Ya no tenía tiempo para regresar a su casa, así que descansaría en la de sus padres. Comprobaba que todas las persianas estaban cerradas y se tumbaba en el sofá. A oscuras pensaba en su error y en sus consecuencias, y concluía que sus acciones egoístas habían llegado demasiado lejos. No obstante, había decidido que se darían juntos otra oportunidad. A fin de cuentas, todo había sido promovido por el amor que les tenía. Les había pagado con la misma moneda. Sus padres le habían dado la vida, y ella les devolvía el favor regalándoles sus atenciones.

Pero sus ancianos padres dependían siempre de sus cuidados; no podrían valerse por sí mismos. Seguirían viviendo sus vidas austeras de sensaciones, enclaustrados en su casa, ignorantes de días, ajenos de noches, inconscientes de sus condiciones, ausentes de sus legados... E incluso desconocían que sus certificados de defunción reposaban en el registro civil hacía ya treinta años.

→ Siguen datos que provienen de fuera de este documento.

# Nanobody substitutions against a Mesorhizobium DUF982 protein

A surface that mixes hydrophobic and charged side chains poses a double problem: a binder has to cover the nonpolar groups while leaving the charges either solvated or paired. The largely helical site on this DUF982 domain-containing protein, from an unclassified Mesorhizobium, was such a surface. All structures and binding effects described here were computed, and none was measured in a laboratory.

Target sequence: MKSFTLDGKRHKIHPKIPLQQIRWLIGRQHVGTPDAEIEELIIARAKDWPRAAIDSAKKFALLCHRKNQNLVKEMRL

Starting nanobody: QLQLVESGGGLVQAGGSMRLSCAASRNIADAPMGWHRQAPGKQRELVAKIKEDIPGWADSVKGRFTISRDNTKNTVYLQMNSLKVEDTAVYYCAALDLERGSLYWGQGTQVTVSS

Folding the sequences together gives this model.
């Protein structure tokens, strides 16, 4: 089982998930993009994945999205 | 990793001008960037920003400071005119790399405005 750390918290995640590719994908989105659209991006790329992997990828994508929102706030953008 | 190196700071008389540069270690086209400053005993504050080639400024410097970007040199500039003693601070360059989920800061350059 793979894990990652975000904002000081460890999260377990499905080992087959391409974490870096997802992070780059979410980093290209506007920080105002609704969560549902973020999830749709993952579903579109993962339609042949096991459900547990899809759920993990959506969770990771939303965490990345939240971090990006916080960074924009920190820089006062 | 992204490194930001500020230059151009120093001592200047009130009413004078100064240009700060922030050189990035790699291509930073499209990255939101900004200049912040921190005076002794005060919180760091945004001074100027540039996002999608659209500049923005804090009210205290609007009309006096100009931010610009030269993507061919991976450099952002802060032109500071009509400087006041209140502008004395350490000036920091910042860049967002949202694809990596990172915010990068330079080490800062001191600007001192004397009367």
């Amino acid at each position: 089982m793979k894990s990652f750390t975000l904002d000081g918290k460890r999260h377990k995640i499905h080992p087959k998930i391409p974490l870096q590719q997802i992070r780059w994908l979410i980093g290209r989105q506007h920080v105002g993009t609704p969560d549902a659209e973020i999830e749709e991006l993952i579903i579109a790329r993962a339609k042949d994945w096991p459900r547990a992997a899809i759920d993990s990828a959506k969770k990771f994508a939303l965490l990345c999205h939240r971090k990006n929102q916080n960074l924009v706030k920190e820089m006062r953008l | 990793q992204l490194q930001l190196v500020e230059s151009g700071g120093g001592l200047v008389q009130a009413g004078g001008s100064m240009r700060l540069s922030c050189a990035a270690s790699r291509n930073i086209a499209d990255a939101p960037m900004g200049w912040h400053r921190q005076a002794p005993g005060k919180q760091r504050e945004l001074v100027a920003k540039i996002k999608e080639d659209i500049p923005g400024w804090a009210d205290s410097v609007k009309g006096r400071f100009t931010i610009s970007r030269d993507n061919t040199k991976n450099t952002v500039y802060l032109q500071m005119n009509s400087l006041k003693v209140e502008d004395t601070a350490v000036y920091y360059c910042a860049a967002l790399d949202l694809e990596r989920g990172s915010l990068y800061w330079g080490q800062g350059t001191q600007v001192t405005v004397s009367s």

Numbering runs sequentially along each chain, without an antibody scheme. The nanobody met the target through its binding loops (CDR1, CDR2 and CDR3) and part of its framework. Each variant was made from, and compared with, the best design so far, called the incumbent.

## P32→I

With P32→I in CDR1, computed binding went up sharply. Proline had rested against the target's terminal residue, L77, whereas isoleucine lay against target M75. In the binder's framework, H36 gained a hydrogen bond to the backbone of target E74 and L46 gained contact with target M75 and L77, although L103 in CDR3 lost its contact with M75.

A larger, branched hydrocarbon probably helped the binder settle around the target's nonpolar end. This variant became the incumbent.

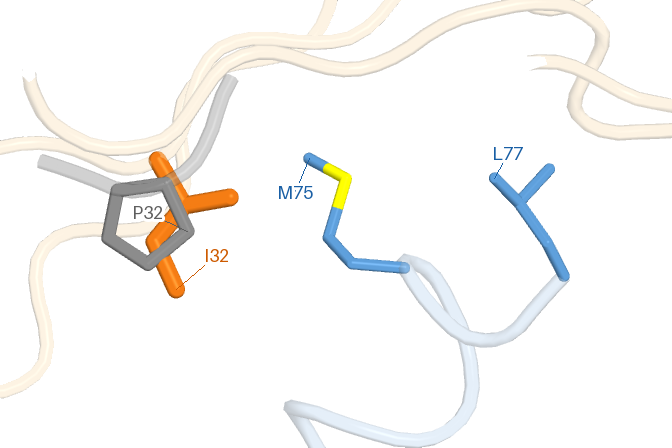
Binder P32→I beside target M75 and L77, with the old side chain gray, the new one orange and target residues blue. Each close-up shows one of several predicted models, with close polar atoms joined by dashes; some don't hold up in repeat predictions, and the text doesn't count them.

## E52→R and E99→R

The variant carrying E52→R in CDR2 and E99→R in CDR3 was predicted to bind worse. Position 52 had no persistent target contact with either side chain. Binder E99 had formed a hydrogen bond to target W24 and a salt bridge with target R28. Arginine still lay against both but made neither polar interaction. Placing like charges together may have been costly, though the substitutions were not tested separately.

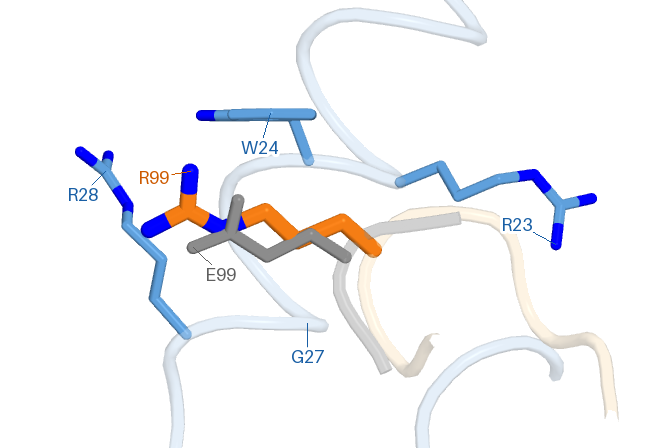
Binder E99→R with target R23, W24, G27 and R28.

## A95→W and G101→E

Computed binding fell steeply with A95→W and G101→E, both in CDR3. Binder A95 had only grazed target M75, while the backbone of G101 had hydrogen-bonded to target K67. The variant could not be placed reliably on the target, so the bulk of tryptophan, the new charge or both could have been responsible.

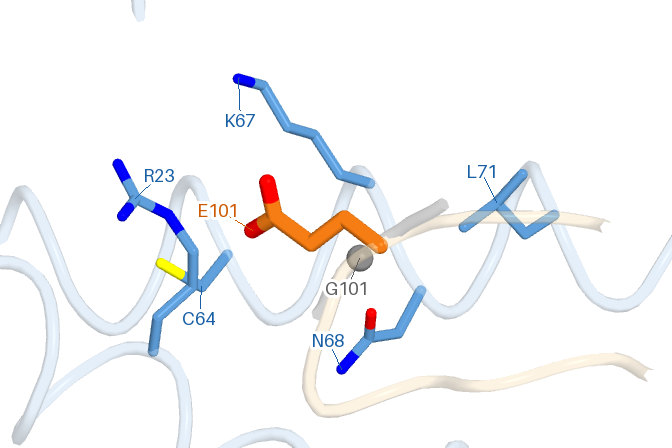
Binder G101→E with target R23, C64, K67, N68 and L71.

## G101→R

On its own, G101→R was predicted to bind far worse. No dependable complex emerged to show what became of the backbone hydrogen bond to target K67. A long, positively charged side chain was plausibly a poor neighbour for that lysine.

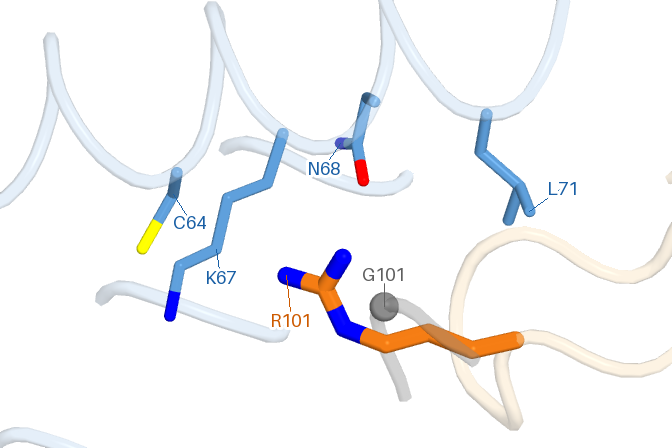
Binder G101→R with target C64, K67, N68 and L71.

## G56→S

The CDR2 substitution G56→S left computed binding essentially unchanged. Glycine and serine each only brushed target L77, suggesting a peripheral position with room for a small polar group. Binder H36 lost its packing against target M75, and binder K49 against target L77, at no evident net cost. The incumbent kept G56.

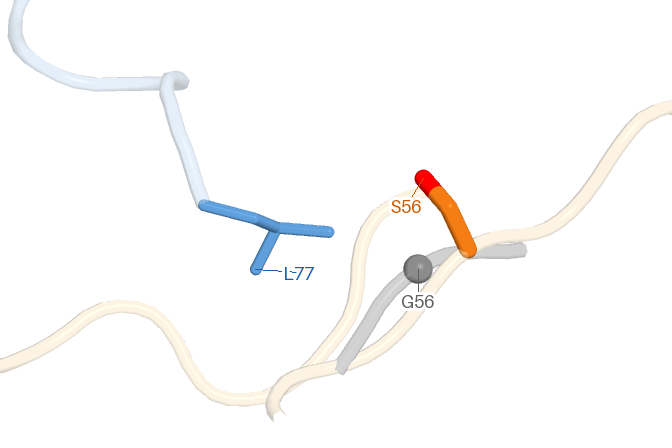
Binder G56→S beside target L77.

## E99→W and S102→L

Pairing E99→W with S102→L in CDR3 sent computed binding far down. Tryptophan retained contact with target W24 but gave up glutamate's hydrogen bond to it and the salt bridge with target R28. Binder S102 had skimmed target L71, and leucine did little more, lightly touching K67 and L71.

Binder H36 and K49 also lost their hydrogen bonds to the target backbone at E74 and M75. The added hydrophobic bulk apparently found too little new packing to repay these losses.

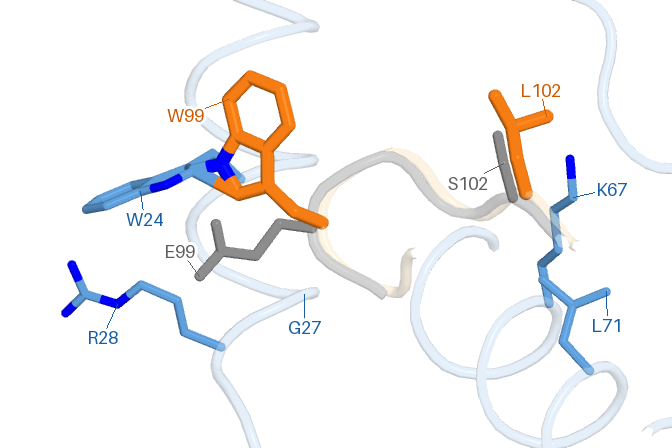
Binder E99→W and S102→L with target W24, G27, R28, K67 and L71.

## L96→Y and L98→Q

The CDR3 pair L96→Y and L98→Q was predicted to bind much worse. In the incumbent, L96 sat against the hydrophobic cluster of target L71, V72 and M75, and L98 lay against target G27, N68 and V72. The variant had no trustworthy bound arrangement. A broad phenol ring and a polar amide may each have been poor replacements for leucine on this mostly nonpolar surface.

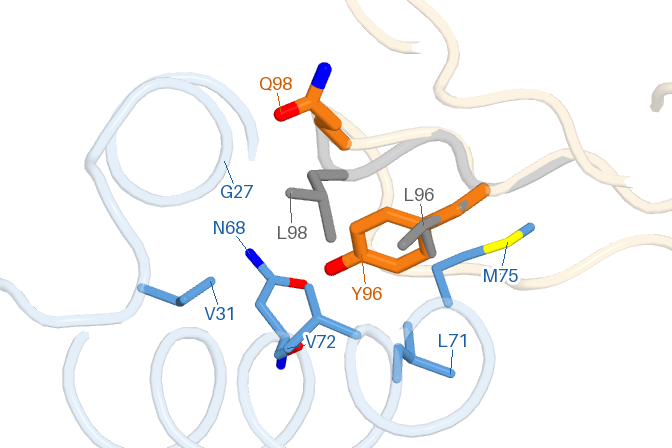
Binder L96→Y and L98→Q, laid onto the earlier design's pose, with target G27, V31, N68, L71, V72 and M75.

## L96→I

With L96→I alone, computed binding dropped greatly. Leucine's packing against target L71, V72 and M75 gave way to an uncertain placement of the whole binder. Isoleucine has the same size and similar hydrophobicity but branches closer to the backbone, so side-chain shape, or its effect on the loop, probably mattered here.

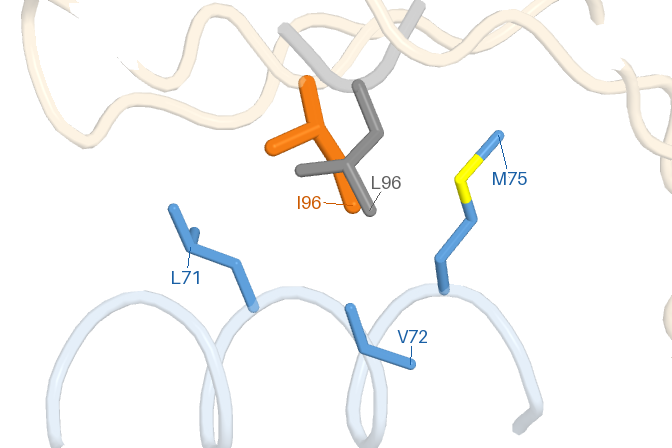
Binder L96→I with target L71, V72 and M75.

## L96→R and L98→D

Pensaba que un matrimonio ejemplar, en todos los aspectos, capaz de soportarse, cobijado en el cariño hasta llegar a las bodas de oro, podría seguir eternamente su idílica historia, pero, por alguna razón, el cerebro no está preparado para soportar la omnipresencia de una misma persona más años de los debidos. La coexistencia marital se tornaba en martirio, y estos últimos cinco años habían sido un calvario de convivencia mutua. Simplemente no se soportaban. No había nada más que decirse y cada cual buscaba su liberación en el otro, reclamaban su derecho a quedar viudo como cualquiera, el poder echarse de menos, derramar una lágrima, pero sin llegar a ver la misma cara eterna de la otra persona, y menos sumidos en un encierro involuntario guardado bajo llave por su hija, condenados para siempre, de por vida, a encontrarse en cada rincón de la casa.

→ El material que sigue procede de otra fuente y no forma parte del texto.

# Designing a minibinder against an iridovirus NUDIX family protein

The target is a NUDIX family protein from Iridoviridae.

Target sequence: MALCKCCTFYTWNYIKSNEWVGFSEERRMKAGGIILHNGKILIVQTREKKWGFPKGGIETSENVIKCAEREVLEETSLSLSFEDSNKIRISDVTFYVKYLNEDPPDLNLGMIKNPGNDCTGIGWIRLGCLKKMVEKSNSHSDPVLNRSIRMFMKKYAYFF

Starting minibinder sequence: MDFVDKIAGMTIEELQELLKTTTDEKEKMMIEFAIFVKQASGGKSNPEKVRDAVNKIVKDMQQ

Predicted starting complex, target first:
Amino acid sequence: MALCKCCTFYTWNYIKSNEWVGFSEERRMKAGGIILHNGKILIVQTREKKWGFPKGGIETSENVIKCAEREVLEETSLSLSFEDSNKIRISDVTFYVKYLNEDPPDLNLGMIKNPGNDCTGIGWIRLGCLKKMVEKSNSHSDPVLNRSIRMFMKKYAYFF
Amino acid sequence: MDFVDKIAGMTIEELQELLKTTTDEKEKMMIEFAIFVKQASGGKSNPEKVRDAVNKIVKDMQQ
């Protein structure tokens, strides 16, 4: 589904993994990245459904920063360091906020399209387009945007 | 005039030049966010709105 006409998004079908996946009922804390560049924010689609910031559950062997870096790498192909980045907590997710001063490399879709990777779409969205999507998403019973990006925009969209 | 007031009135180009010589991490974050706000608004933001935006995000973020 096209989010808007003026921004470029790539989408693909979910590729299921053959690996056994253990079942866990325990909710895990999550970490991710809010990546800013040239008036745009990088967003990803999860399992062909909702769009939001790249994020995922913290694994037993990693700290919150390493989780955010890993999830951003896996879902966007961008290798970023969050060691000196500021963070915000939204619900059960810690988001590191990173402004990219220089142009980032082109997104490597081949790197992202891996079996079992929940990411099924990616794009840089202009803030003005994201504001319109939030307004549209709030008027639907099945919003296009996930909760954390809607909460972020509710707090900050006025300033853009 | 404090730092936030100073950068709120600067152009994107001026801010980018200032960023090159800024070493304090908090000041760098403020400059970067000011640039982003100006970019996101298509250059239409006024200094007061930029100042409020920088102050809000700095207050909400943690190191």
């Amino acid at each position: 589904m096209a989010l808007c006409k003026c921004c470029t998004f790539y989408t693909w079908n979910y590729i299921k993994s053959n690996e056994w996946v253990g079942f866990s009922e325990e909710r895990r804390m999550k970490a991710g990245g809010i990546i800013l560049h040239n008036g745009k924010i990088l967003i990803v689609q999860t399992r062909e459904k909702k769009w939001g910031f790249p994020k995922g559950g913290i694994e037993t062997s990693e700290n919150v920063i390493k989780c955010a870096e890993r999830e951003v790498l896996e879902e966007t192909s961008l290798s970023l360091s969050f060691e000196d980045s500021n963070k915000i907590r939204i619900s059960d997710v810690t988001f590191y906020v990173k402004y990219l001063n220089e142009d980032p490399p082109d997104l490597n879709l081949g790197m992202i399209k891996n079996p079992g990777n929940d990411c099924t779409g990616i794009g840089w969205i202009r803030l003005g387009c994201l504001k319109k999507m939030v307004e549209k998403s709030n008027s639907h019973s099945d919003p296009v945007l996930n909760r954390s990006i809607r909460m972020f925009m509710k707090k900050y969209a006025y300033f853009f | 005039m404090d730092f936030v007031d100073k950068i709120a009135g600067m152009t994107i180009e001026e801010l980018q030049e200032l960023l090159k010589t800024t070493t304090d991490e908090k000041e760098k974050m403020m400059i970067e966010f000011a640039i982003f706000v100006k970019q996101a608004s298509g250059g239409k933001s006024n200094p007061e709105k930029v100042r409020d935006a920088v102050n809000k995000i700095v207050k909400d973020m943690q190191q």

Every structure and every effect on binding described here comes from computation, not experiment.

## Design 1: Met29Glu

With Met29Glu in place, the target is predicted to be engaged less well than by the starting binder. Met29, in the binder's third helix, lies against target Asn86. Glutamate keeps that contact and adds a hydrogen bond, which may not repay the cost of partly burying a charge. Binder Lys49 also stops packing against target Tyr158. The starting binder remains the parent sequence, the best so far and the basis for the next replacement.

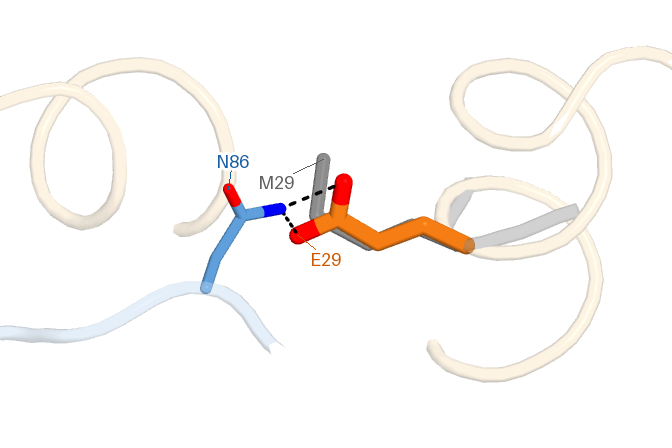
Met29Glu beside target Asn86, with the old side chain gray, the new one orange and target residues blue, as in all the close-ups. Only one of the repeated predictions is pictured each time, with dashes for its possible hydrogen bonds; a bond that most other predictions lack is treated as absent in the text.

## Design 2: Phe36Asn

Ya no se hacían preguntas y tampoco cuestionaban las extrañas circunstancias de sus vidas. Sus cerebros funcionaban despacio, a impulsos primarios, reteniendo un odio, que más tarde o más temprano salía a la luz de una forma descarnada.

En los cinco últimos años se habían estrangulado, quemado, cortado, machacado, pero, incomprensiblemente, sus carnes se recuperaban de los daños, regados éstos abundantemente, con una deliciosa salsa roja que su hija, siempre complaciente, siempre servicial, y siempre amable se encargaba de administrarles cada noche.